AIM OF THE EXERCISE =
From the records below, return every line containing the word "blue".

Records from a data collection

★ ★ ★ ★ ★ ★ ★

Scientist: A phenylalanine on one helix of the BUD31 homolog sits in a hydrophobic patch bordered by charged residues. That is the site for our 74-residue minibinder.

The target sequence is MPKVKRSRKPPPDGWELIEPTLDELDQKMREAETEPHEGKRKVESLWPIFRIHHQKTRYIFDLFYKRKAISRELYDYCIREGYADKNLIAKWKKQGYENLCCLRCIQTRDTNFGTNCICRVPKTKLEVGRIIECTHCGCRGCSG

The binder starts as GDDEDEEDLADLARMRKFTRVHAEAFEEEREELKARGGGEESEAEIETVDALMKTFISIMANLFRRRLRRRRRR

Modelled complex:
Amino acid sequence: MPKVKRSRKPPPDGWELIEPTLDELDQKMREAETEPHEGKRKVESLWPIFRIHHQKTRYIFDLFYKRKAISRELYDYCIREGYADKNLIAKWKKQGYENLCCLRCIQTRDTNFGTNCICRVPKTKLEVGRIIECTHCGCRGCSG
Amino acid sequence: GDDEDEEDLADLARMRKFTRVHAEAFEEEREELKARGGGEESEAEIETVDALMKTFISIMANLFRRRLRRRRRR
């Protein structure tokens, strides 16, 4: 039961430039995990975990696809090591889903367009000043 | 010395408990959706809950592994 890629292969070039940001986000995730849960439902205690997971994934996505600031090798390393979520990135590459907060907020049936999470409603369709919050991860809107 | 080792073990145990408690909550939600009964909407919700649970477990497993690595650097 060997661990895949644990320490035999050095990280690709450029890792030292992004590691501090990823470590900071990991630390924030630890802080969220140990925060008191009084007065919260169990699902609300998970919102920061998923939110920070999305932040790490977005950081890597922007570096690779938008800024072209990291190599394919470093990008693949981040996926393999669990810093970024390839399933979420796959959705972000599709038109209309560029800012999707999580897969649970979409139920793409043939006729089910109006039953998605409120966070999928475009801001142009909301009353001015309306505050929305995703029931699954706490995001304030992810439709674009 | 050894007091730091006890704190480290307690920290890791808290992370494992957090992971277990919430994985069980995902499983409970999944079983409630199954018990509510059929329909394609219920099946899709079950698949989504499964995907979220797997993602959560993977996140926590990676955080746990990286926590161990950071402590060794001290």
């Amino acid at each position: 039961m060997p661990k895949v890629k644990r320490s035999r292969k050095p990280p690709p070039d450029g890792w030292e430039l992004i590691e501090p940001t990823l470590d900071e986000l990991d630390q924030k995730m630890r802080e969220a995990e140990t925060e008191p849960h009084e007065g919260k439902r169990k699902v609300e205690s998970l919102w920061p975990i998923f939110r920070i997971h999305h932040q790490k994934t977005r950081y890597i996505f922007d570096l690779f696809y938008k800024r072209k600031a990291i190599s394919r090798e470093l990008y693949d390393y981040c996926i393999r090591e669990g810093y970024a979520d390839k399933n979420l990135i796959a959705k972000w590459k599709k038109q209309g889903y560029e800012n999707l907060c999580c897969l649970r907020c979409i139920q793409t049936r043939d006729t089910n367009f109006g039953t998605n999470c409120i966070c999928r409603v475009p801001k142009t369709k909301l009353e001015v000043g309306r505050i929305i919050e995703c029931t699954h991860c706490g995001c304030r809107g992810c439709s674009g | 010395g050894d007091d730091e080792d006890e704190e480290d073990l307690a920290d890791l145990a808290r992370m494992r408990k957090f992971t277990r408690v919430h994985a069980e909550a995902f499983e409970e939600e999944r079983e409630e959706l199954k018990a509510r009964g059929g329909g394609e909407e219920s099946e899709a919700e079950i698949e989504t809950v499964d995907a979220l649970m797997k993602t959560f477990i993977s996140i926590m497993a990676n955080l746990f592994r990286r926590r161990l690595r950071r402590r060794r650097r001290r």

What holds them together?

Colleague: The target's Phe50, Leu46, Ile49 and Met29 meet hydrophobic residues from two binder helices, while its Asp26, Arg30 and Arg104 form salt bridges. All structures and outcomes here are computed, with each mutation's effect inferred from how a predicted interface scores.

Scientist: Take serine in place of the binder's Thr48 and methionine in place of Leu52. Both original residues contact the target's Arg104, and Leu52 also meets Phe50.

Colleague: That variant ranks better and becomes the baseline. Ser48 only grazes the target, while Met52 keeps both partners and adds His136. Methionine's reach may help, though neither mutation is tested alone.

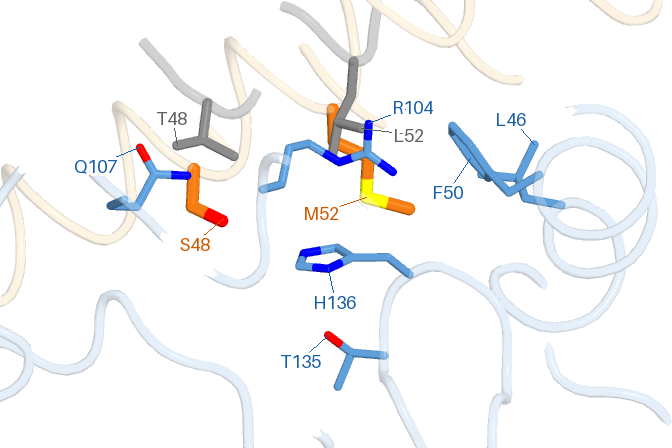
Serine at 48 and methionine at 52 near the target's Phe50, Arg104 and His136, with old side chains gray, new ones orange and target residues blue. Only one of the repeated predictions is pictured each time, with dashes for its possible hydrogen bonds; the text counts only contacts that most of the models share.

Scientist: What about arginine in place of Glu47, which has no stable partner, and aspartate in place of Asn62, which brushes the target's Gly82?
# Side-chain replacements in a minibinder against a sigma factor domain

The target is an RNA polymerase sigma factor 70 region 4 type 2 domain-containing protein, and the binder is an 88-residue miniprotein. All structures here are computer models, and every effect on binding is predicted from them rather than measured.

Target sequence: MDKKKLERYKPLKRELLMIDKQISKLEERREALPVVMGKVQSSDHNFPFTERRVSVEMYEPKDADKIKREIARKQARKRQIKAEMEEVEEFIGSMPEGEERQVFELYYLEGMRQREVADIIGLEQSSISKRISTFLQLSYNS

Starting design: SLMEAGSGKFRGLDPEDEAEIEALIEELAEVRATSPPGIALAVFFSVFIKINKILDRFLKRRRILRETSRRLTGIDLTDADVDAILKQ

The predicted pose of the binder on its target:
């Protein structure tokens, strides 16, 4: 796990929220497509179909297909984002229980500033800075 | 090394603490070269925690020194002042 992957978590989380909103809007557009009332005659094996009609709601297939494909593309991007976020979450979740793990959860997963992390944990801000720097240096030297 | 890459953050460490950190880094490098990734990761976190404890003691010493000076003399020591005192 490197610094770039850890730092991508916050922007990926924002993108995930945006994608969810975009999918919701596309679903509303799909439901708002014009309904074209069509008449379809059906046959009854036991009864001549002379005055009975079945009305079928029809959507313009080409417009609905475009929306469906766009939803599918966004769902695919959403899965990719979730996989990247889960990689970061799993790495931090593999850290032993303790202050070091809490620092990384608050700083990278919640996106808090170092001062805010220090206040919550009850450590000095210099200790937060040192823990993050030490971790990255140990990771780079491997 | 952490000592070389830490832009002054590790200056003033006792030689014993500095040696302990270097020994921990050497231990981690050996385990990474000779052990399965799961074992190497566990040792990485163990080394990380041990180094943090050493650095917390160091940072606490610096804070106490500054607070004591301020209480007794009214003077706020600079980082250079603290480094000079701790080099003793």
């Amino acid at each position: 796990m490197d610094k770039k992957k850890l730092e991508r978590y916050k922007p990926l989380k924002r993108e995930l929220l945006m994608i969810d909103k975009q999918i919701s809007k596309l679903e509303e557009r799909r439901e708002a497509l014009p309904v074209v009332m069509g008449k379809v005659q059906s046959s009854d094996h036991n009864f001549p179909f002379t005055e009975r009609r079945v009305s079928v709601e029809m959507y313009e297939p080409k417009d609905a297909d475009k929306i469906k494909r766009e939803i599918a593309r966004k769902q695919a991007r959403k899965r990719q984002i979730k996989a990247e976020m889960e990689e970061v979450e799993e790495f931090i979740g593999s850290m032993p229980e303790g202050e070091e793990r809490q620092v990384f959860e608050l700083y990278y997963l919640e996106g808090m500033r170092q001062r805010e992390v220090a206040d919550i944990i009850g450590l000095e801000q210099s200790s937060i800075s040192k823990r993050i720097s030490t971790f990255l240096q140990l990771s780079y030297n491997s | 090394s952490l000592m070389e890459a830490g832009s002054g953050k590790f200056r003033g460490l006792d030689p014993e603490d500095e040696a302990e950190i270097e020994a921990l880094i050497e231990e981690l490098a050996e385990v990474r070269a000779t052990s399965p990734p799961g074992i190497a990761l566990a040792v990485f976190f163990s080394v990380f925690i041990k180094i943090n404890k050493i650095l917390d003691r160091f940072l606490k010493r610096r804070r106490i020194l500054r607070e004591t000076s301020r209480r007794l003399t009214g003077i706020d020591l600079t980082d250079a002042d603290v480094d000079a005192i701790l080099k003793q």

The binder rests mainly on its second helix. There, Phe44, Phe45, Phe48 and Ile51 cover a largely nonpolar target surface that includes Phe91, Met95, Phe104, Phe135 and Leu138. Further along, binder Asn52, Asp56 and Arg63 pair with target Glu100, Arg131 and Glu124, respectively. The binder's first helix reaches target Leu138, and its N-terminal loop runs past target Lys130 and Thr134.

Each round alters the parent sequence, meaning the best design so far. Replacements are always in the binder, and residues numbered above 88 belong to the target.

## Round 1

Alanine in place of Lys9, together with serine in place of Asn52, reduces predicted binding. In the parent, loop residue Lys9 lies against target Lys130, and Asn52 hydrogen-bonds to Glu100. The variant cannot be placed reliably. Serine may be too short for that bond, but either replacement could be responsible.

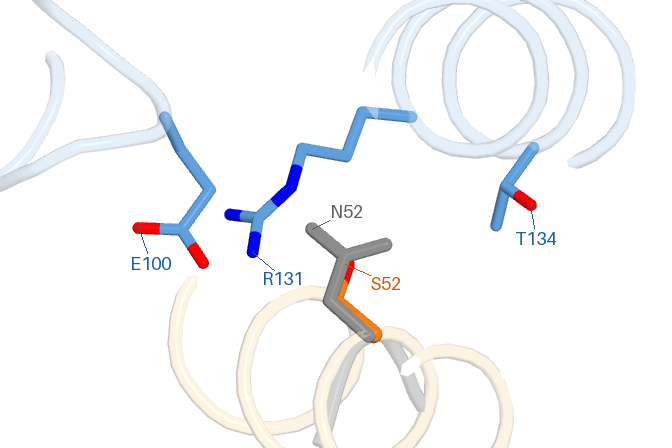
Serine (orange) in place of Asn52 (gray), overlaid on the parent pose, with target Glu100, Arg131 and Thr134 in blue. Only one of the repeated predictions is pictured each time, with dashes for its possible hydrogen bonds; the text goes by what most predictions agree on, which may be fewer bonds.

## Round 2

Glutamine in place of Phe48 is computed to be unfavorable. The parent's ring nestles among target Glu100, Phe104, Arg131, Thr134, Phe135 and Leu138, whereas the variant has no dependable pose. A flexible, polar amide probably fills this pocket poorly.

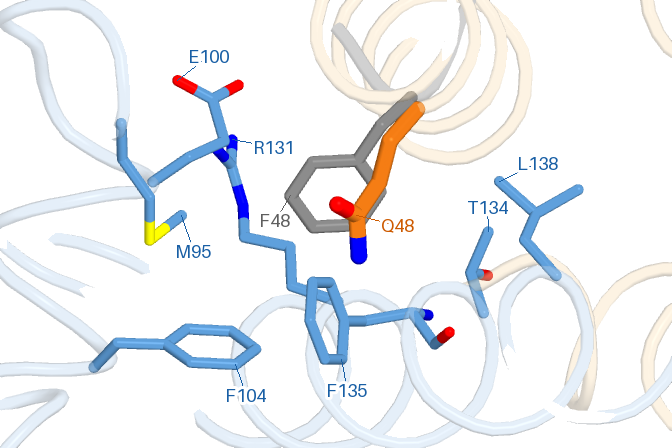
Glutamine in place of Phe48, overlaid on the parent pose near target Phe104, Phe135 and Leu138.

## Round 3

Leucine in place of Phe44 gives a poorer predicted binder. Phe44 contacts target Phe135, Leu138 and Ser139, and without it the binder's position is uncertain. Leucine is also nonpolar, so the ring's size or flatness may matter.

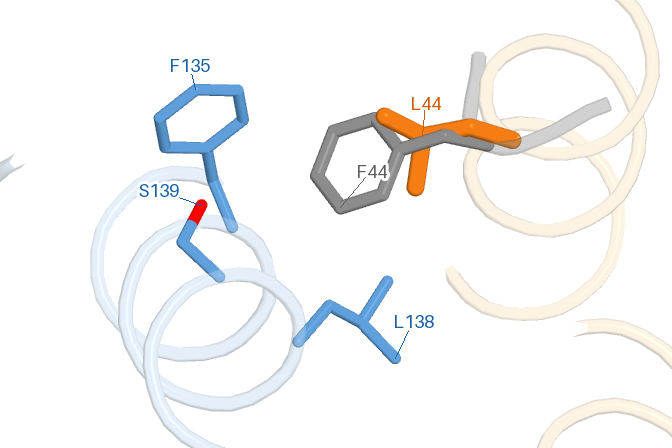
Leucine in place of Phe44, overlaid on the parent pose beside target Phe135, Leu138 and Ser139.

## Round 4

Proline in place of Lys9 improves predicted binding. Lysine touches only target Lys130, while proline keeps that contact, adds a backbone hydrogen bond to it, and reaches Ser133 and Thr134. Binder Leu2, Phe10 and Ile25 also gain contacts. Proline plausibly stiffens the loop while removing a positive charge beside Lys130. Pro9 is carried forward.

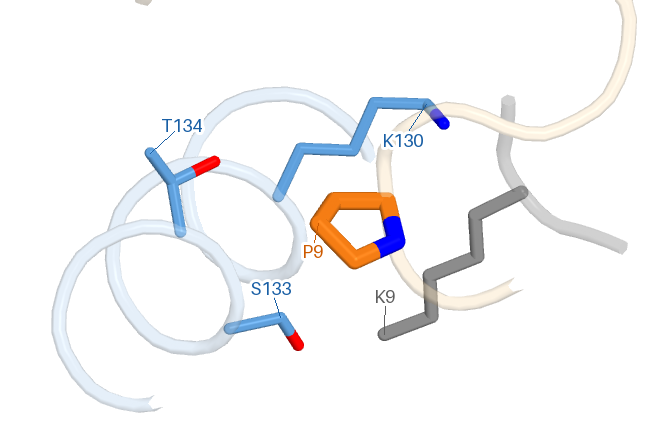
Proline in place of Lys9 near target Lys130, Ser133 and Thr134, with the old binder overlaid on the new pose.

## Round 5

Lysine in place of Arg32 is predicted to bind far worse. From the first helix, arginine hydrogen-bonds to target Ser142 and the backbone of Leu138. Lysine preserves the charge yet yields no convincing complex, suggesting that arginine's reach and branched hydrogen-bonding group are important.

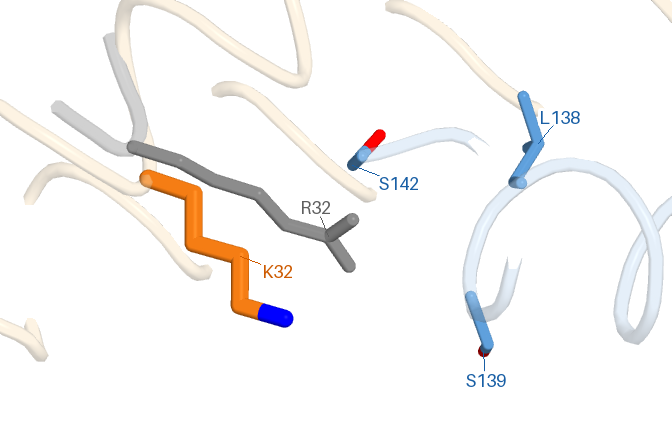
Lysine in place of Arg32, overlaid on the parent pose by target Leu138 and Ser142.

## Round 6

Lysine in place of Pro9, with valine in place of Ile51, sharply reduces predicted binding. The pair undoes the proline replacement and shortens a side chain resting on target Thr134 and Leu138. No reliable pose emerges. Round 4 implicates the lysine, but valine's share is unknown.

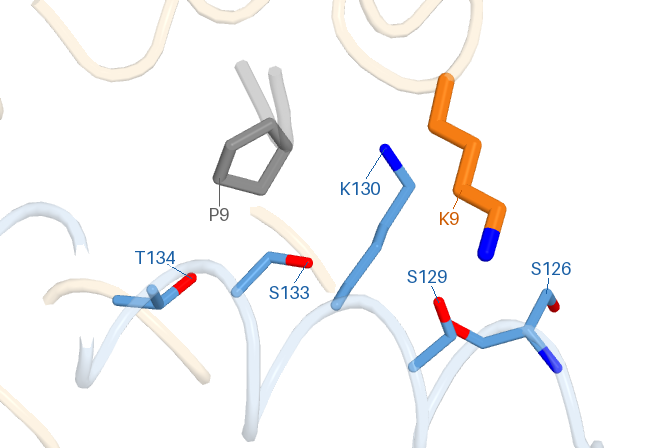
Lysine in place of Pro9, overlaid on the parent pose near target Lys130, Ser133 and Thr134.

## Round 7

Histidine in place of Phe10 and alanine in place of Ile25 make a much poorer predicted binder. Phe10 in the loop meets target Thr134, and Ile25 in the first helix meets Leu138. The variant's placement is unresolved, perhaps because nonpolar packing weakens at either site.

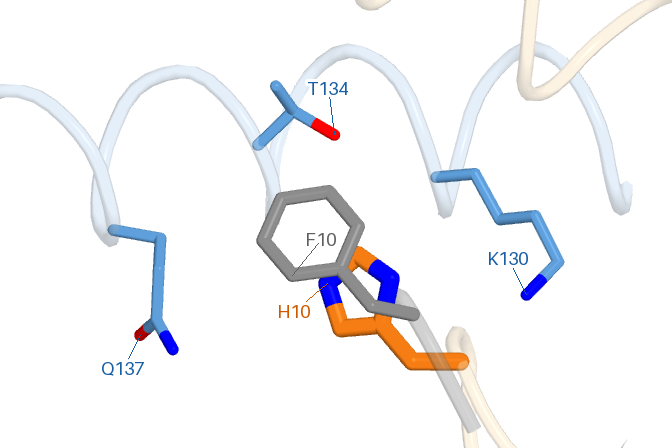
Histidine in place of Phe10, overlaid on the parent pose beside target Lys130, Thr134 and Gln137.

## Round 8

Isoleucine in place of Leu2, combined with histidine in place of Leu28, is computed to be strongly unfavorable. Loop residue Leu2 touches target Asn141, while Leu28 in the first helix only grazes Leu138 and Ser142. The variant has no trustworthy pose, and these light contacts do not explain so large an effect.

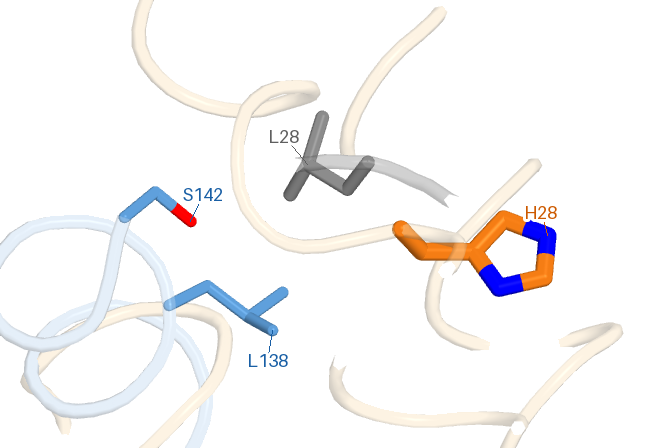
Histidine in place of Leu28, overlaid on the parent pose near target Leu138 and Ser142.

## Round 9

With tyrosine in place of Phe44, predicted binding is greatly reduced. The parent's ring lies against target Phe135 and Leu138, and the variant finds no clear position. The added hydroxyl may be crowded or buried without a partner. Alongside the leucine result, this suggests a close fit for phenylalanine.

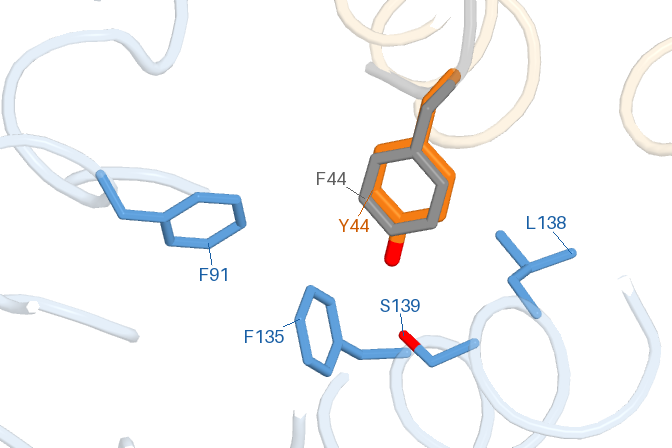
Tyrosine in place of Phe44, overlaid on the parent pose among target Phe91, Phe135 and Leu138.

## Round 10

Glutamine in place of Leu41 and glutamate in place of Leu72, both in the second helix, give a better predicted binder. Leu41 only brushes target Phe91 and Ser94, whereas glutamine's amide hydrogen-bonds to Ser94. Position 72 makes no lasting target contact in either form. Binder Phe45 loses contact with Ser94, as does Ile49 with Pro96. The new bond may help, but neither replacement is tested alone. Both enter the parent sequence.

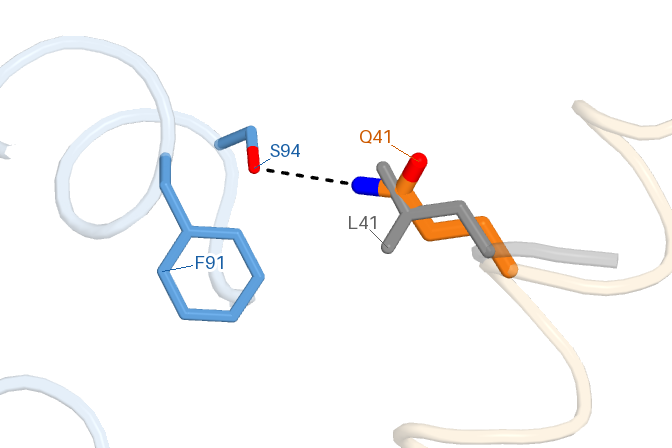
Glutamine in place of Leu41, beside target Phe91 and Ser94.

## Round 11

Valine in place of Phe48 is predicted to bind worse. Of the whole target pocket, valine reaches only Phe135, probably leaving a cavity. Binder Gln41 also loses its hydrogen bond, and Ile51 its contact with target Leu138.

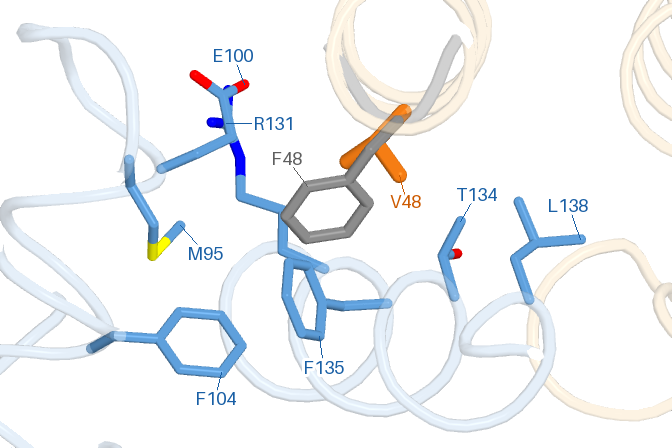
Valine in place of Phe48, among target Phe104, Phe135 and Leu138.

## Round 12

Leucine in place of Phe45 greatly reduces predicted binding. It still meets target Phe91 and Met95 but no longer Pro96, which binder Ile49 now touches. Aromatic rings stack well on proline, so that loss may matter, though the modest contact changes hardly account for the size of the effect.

★ ★ ★ ★ ★ ★ ★

SOLUTION FOR THIS EXERCISE =
Serine at 48 and methionine at 52 near the target's Phe50, Arg104 and His136, with old side chains gray, new ones orange and target residues blue. Only one of the repeated predictions is pictured each time, with dashes for its possible hydrogen bonds; the text counts only contacts that most of the models share.
Serine (orange) in place of Asn52 (gray), overlaid on the parent pose, with target Glu100, Arg131 and Thr134 in blue. Only one of the repeated predictions is pictured each time, with dashes for its possible hydrogen bonds; the text goes by what most predictions agree on, which may be fewer bonds.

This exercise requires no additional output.